Based on the iron law of private property, the oil companies view with contempt any demand from the 20 million people who live in the Niger Delta to share in the wealth generated by oil production. Tribal leaders try to use the courts to prise compensation for their ruined land and livelihoods out of the oil giants, with little success. There are around 14,000 outstanding compensation cases. The compensation sought amounts to about $100 million. The Chevron Corporation’s net income for the first nine months of 2008 was $19 billion.
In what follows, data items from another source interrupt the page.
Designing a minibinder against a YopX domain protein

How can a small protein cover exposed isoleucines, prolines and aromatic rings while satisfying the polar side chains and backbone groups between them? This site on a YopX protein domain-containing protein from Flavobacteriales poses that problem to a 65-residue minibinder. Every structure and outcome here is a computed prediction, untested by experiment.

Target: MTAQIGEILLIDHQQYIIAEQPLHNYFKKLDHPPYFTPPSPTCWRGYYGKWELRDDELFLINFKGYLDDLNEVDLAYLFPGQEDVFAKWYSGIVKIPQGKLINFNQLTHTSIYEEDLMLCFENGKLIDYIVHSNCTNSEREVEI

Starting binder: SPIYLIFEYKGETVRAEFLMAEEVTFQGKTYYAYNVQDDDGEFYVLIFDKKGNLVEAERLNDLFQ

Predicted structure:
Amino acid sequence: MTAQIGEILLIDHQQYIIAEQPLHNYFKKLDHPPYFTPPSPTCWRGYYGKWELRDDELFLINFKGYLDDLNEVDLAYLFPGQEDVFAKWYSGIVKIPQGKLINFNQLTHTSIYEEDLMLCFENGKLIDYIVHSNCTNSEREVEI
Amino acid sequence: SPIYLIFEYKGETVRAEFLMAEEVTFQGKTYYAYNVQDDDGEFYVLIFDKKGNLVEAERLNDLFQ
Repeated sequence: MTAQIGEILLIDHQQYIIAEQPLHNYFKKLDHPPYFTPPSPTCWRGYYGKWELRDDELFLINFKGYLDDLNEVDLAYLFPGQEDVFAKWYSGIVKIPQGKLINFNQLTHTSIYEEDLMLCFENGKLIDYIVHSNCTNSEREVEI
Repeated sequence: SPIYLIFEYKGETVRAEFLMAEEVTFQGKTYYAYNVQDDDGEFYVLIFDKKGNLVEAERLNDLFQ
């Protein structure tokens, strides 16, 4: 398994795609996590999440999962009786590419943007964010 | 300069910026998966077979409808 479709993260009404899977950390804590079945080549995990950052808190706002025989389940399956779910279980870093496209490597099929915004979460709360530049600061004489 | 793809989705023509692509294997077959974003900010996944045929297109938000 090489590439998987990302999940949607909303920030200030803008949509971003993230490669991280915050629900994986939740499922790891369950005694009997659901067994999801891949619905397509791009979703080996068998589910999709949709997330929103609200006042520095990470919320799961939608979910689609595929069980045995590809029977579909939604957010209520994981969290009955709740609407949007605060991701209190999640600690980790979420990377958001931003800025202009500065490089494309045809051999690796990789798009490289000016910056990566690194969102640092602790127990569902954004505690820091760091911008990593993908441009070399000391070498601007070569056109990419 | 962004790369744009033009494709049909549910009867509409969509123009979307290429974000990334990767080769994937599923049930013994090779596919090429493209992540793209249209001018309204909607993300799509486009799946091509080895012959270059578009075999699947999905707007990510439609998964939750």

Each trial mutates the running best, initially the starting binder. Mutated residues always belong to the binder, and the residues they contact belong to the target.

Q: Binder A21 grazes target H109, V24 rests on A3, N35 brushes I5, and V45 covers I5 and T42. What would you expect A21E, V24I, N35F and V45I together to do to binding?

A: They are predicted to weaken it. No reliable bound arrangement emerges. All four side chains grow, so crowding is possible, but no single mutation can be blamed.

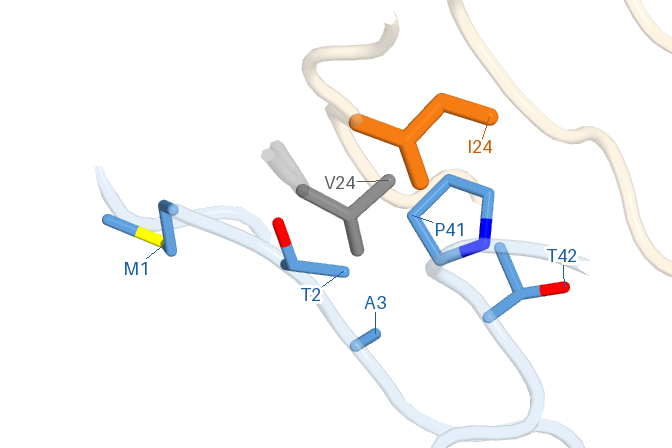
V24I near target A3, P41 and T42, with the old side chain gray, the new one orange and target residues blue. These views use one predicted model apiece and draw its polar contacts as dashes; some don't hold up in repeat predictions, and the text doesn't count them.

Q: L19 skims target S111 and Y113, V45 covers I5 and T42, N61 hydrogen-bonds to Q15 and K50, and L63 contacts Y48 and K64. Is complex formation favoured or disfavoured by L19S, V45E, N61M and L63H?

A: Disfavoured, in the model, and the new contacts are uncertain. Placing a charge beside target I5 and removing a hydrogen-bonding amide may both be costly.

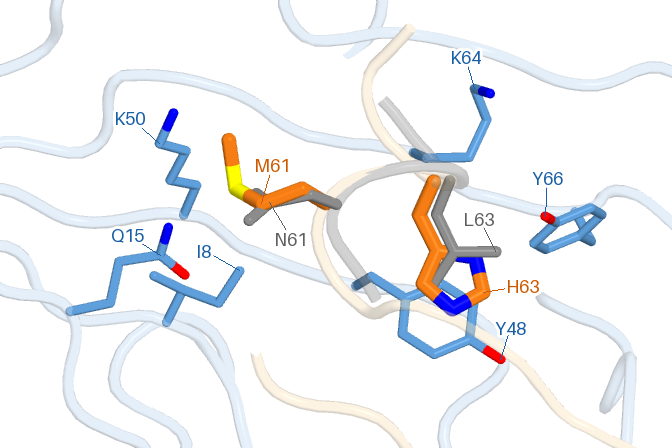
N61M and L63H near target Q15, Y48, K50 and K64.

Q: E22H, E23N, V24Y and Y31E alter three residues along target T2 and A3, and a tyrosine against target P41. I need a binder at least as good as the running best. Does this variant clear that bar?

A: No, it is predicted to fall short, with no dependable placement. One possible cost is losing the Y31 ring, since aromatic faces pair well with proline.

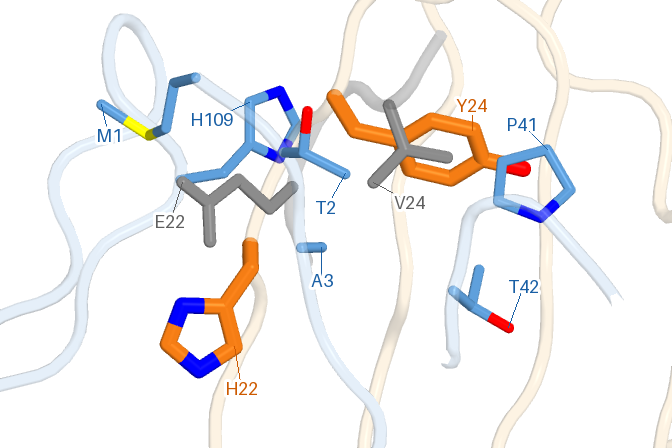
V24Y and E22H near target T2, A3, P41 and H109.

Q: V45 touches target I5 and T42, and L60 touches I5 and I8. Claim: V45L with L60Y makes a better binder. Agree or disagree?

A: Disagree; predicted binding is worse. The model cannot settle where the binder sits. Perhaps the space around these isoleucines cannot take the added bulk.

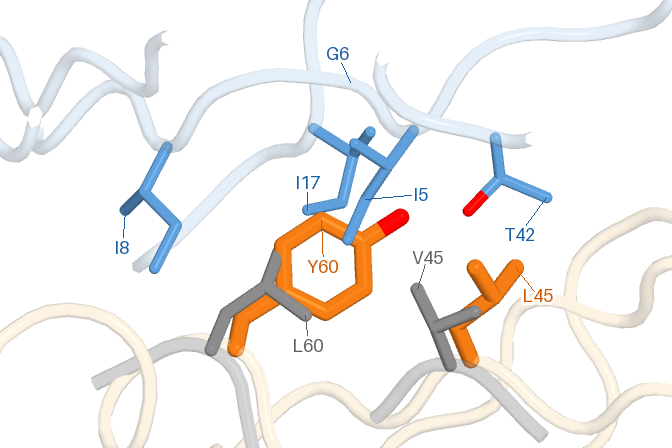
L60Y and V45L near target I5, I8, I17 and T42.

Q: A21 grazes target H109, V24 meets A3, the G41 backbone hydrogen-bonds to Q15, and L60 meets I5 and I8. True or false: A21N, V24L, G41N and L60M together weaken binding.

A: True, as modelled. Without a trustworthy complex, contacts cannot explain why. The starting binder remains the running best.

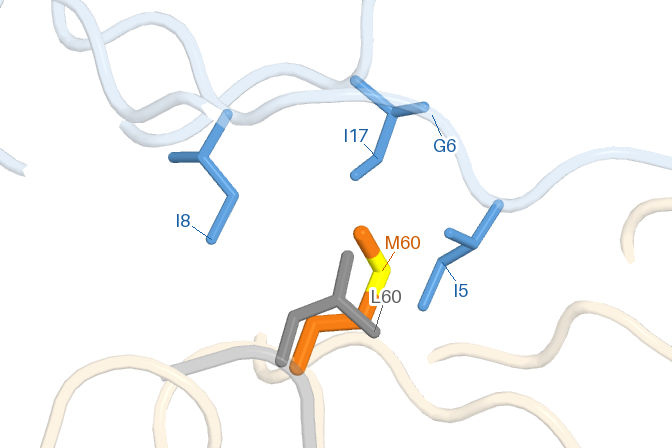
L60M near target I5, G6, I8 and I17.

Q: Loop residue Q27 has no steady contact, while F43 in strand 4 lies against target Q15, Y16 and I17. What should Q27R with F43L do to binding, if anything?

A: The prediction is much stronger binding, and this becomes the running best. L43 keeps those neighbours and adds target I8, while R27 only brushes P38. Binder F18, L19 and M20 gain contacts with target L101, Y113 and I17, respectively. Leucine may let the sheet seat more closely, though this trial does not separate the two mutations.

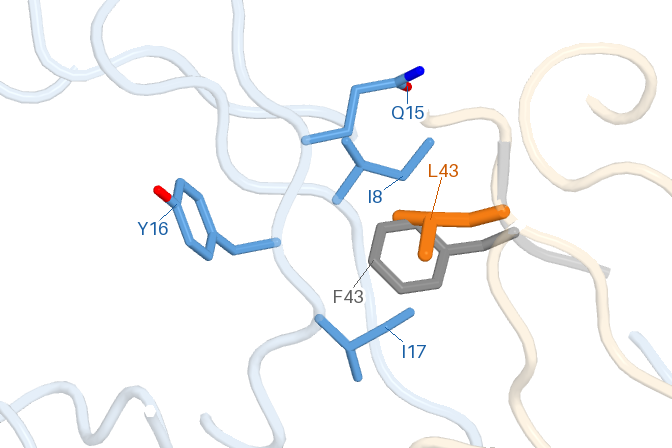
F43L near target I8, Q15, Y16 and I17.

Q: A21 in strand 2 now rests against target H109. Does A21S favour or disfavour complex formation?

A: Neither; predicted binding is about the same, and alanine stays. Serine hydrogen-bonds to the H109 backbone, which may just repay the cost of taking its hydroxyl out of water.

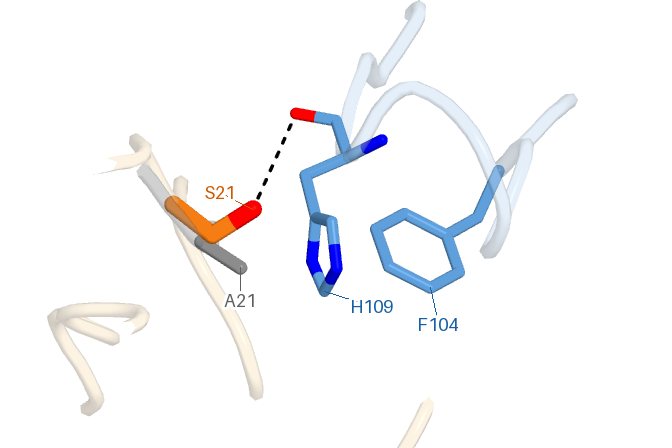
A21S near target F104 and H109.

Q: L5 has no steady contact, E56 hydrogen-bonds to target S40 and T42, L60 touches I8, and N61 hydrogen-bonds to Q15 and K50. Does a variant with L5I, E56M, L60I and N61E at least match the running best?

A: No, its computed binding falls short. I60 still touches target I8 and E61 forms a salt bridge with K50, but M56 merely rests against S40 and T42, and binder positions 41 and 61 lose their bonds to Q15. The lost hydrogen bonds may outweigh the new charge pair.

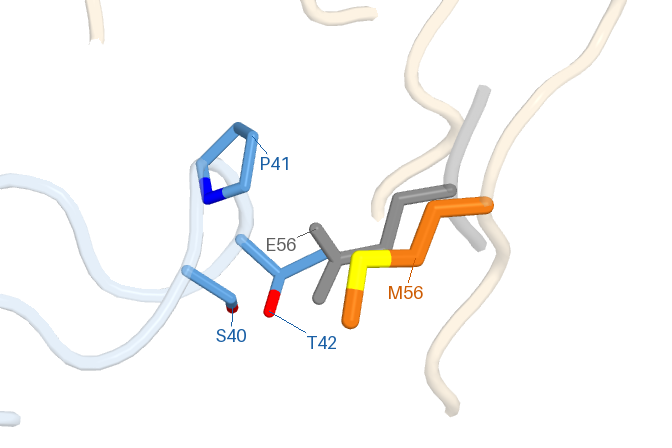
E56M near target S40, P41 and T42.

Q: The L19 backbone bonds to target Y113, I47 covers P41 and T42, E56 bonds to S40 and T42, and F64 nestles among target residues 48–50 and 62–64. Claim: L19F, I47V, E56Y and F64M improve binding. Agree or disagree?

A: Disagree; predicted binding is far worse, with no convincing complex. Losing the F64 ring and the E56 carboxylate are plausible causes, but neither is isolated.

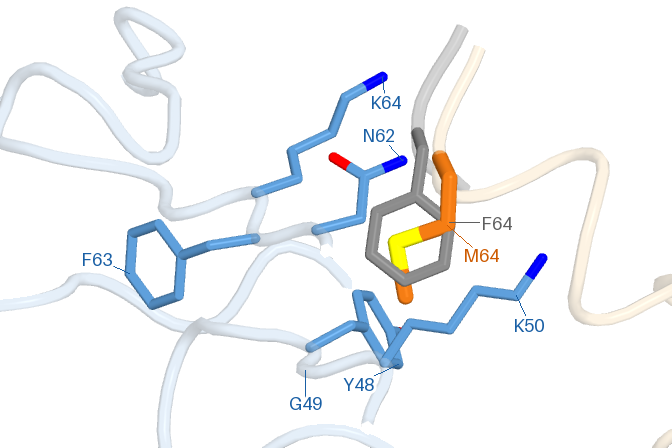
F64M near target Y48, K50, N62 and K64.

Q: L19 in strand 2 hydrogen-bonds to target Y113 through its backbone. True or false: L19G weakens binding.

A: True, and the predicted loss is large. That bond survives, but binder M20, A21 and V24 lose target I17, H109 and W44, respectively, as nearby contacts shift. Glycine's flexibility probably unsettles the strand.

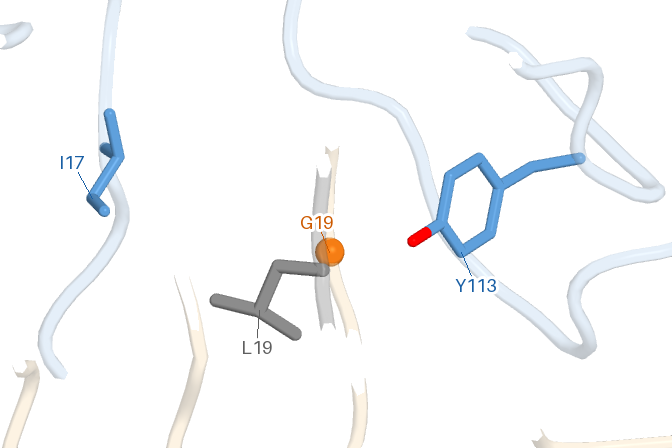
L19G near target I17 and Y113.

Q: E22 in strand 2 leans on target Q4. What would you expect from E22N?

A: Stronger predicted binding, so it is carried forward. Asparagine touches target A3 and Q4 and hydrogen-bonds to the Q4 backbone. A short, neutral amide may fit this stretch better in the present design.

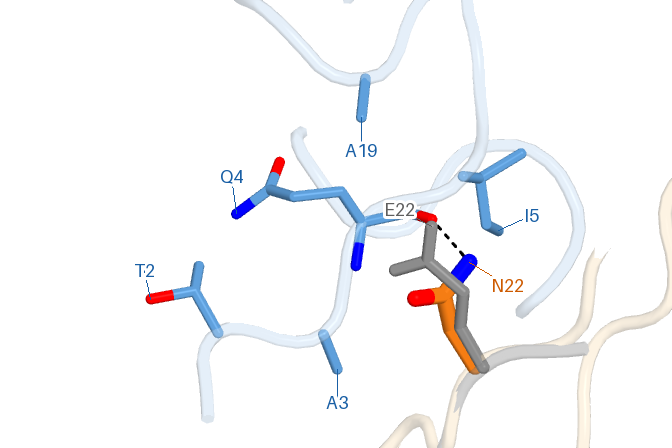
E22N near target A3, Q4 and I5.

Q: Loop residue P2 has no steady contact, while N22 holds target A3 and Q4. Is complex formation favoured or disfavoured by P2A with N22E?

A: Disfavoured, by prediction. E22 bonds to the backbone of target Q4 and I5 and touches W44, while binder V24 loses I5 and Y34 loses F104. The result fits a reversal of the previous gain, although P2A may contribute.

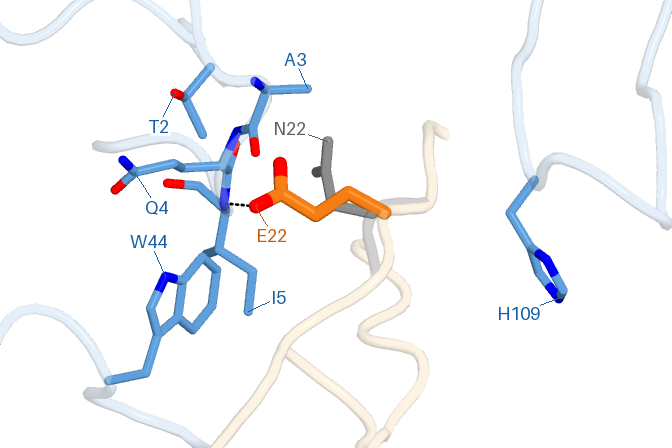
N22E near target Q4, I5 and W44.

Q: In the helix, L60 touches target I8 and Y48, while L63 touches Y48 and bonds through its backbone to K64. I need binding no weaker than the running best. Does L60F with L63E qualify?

Not surprisingly, a number of militant movements have sprung up in the Delta, including the Movement for the Emancipation of the Niger Delta whose leader Henry Okah is currently facing trial in Lagos. They take hostages and blow up pipelines; they are characterised by the US and Nigerian governments as terrorists when they are actually fighting for what belongs to the people.
The oil companies pay the Nigerian government to station thousands of troops in the Delta to protect their operations from the militants. They have little success in doing that, but are entirely indiscriminate in attacking the civilian population who are living under brutal occupation.
The US Government is clear that Africa will be its major source of oil in the near future. One of the decisions that Barack Obama will have to make is about the future activities of AFRICOM, a special military command centre set up by George Bush which began to function in October this year. Whilst for the moment its headquarters are in Stuttgart there are strong rumours that is planning a base of operations in Nigeria.
Another of its special areas of interest is Equatorial Guinea. One might wonder why the focus on Africa’s smallest country which consists of a tiny coastal strip and a group of offshore islands. But in the sea off those islands there are major oil deposits, ripe for exploitation. Will Obama be halting the quasi-imperialist activities of AFRICOM? Don't put money on it.